---------- Provided records ----------

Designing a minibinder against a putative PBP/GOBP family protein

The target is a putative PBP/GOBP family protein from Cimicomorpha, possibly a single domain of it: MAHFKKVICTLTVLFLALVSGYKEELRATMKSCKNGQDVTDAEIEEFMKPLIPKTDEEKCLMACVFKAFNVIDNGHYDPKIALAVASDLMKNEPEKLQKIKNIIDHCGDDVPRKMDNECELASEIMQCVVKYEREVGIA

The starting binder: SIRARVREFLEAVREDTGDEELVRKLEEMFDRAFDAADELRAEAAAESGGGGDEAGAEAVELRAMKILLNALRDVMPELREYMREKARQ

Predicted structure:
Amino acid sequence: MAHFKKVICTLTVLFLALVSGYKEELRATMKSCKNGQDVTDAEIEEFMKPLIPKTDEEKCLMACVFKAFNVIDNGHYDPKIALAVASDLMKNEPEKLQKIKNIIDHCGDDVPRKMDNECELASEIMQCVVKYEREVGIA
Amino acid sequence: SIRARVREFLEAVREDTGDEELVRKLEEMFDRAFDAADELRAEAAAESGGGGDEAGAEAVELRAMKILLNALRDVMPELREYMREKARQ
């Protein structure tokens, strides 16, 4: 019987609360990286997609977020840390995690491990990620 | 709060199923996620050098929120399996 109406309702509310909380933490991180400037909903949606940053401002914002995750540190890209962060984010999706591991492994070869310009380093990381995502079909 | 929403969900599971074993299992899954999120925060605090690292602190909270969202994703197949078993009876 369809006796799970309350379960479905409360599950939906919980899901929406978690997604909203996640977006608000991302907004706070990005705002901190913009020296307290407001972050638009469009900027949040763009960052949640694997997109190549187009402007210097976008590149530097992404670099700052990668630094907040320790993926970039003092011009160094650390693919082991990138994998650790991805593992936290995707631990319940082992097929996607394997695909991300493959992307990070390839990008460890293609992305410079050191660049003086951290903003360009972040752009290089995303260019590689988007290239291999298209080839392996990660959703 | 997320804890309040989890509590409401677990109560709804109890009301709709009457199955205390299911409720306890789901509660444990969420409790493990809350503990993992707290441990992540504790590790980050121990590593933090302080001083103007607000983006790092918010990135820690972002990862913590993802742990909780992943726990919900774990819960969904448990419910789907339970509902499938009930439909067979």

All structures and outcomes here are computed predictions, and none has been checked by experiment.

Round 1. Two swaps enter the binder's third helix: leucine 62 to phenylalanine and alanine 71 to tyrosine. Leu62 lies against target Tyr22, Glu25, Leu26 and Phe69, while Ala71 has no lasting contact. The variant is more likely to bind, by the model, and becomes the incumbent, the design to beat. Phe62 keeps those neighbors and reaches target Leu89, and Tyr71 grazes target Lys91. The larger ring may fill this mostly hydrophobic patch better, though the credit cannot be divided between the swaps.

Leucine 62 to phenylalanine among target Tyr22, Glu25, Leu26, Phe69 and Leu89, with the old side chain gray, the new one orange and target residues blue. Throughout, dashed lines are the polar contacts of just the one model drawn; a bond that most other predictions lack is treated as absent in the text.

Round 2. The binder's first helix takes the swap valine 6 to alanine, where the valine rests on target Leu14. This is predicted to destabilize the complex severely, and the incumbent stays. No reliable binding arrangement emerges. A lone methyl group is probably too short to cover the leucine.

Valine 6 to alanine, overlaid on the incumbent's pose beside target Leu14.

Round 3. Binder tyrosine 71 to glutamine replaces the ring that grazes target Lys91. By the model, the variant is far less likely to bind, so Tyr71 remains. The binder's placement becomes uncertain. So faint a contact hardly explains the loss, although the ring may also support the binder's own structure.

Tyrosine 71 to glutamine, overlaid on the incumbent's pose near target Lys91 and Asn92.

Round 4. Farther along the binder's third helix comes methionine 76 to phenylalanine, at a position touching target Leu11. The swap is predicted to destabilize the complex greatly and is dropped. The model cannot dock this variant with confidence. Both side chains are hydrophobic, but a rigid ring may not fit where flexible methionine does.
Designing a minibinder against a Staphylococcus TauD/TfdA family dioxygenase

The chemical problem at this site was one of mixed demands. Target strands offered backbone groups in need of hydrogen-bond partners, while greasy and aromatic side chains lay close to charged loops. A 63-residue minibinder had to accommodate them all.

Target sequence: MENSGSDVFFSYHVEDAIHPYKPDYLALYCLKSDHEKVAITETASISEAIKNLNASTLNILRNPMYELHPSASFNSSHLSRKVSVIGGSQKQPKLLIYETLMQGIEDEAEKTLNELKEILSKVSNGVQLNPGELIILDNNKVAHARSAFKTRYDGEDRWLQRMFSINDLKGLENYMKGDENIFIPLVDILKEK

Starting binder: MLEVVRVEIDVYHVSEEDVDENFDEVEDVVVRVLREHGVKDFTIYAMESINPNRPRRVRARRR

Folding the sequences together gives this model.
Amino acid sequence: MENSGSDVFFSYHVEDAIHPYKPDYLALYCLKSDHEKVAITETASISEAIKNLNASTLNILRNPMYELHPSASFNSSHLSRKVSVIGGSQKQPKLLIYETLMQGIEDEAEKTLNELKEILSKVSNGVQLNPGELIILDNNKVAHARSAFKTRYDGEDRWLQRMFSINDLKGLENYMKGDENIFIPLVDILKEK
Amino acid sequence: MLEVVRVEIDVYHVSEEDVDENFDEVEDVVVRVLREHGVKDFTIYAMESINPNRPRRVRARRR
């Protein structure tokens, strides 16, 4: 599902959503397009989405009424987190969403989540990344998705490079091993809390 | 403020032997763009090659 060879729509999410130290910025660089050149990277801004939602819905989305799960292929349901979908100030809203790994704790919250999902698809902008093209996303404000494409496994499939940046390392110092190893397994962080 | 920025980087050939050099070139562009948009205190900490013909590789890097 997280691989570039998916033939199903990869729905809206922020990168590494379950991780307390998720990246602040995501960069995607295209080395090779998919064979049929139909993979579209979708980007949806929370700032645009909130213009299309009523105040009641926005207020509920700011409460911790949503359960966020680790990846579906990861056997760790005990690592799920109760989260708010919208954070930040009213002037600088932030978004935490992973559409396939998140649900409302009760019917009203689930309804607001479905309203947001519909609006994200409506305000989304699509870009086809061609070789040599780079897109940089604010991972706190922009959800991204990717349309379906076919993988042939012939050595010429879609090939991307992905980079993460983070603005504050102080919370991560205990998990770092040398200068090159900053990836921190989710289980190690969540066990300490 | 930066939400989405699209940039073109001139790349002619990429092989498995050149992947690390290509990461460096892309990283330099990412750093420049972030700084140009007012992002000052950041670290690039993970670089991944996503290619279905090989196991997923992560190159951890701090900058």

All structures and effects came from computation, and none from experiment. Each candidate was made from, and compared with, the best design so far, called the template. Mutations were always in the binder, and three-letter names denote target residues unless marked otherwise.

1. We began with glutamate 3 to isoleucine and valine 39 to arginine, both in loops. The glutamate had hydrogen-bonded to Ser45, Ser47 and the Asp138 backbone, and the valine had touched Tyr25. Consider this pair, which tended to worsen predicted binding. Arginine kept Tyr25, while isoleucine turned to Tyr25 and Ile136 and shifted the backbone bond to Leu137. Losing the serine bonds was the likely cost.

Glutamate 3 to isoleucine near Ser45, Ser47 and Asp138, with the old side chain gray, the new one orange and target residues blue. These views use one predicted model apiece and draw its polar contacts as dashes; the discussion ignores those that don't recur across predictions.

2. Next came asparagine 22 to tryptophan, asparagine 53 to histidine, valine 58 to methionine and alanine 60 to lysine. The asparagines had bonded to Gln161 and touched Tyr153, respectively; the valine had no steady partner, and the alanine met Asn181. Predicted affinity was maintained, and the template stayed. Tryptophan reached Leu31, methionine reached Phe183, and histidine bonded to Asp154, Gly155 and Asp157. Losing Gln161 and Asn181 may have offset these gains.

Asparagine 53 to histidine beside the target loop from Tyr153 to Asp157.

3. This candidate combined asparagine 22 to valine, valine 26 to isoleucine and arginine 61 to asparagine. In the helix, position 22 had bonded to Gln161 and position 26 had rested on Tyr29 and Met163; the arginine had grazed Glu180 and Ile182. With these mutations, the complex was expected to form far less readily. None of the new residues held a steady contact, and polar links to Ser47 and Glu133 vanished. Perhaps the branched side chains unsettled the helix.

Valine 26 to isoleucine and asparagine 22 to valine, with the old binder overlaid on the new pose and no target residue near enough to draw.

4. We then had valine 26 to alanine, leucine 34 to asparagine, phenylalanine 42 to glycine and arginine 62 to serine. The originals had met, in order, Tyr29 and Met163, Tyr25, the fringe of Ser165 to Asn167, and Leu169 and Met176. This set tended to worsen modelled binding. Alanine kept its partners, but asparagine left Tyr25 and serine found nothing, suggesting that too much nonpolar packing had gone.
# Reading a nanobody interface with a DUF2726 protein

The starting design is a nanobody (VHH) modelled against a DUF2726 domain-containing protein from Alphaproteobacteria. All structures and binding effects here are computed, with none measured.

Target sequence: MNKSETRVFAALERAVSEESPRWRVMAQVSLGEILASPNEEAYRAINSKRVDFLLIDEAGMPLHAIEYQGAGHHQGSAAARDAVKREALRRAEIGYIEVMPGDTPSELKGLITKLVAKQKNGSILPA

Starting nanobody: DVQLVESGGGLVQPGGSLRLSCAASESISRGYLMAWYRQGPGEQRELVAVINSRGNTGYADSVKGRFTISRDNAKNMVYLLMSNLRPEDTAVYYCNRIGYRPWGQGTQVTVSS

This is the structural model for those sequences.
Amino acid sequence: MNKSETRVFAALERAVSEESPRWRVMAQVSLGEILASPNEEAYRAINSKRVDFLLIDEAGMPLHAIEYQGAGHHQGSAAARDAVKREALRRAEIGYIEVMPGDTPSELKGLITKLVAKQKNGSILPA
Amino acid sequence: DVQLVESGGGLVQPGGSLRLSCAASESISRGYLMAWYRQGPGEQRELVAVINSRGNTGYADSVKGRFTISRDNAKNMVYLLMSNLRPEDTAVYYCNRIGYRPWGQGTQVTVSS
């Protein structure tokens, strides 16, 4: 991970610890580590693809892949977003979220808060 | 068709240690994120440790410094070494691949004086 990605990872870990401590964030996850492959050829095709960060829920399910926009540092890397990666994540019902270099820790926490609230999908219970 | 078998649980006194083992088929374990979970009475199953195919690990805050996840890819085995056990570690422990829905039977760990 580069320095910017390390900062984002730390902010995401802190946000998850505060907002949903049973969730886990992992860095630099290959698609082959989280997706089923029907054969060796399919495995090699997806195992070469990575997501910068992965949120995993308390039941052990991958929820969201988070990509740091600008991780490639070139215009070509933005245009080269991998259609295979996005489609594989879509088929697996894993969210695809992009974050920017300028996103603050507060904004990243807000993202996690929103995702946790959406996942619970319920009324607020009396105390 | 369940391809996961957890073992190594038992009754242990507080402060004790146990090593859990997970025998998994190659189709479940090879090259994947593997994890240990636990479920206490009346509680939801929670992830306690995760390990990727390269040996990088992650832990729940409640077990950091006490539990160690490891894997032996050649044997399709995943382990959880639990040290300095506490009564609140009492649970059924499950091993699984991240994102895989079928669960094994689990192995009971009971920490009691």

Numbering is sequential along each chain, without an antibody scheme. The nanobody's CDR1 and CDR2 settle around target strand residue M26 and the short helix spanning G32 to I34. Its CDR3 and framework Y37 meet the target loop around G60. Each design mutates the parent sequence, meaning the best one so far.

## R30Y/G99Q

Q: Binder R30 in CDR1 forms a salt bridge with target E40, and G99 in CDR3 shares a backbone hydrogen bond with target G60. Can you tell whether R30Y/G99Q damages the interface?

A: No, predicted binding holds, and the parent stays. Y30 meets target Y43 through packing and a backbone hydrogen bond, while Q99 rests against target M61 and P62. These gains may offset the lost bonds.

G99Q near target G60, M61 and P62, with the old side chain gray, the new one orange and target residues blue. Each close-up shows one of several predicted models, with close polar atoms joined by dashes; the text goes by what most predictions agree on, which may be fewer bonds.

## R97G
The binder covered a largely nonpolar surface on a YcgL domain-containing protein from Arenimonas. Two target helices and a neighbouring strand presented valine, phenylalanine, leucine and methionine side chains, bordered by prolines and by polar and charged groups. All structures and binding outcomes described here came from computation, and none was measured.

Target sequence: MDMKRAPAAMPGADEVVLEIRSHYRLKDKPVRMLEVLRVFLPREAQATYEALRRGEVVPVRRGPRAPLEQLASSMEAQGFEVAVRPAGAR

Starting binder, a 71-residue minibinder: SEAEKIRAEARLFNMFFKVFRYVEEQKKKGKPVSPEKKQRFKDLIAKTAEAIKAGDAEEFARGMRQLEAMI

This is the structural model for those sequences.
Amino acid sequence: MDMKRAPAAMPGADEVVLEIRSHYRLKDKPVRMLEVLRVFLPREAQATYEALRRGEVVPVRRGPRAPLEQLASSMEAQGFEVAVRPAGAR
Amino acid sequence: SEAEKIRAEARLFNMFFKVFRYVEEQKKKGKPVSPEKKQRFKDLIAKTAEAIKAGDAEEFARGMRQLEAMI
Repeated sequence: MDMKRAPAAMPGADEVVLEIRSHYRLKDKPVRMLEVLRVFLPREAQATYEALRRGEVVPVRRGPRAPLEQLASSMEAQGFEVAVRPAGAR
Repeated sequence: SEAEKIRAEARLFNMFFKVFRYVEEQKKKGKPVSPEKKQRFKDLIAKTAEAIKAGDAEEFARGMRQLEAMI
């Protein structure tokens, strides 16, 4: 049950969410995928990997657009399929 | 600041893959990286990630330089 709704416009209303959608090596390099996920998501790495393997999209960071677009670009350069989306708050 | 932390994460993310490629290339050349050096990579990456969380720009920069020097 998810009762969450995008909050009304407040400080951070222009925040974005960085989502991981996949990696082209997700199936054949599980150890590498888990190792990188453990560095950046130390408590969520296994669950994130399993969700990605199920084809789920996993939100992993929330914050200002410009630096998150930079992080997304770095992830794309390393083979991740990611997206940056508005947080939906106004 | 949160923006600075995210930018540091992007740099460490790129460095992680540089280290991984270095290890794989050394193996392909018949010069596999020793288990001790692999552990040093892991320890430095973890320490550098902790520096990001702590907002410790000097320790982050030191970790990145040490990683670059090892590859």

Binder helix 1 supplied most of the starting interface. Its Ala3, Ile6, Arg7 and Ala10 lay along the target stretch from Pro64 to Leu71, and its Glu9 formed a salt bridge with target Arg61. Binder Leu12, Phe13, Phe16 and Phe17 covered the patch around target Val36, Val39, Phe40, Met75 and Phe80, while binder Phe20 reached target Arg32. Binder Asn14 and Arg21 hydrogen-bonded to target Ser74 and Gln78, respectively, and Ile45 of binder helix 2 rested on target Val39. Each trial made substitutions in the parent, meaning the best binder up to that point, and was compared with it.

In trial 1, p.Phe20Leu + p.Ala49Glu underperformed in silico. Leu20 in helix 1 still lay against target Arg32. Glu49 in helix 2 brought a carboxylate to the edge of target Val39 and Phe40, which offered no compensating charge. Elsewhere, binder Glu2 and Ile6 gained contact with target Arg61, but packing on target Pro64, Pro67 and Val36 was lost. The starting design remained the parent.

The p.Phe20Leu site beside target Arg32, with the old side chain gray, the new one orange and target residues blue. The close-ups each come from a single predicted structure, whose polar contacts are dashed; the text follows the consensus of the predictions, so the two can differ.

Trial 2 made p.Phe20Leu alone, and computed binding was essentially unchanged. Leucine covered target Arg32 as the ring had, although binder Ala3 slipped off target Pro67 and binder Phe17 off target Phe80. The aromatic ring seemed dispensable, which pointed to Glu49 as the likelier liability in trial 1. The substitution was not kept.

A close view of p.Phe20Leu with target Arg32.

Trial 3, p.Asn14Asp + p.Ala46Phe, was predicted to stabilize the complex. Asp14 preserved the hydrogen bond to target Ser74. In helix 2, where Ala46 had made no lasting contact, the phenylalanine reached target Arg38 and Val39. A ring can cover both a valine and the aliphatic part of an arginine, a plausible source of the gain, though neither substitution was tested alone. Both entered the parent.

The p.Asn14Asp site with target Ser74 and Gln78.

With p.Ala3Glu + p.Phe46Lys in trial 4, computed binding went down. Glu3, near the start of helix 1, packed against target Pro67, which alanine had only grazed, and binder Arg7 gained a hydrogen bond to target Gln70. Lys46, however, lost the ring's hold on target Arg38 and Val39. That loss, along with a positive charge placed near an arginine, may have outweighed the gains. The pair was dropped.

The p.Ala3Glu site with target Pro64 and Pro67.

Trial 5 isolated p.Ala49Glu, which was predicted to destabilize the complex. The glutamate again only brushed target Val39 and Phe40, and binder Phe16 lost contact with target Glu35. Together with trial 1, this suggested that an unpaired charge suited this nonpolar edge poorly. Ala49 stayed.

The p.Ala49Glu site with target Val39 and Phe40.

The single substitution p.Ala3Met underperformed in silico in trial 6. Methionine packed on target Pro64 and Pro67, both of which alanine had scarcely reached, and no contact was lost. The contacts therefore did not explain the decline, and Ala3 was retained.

----------

**Your task**
Report the number of lines in the listing above that hold the word "packing", and give no other text.

**Response area**
3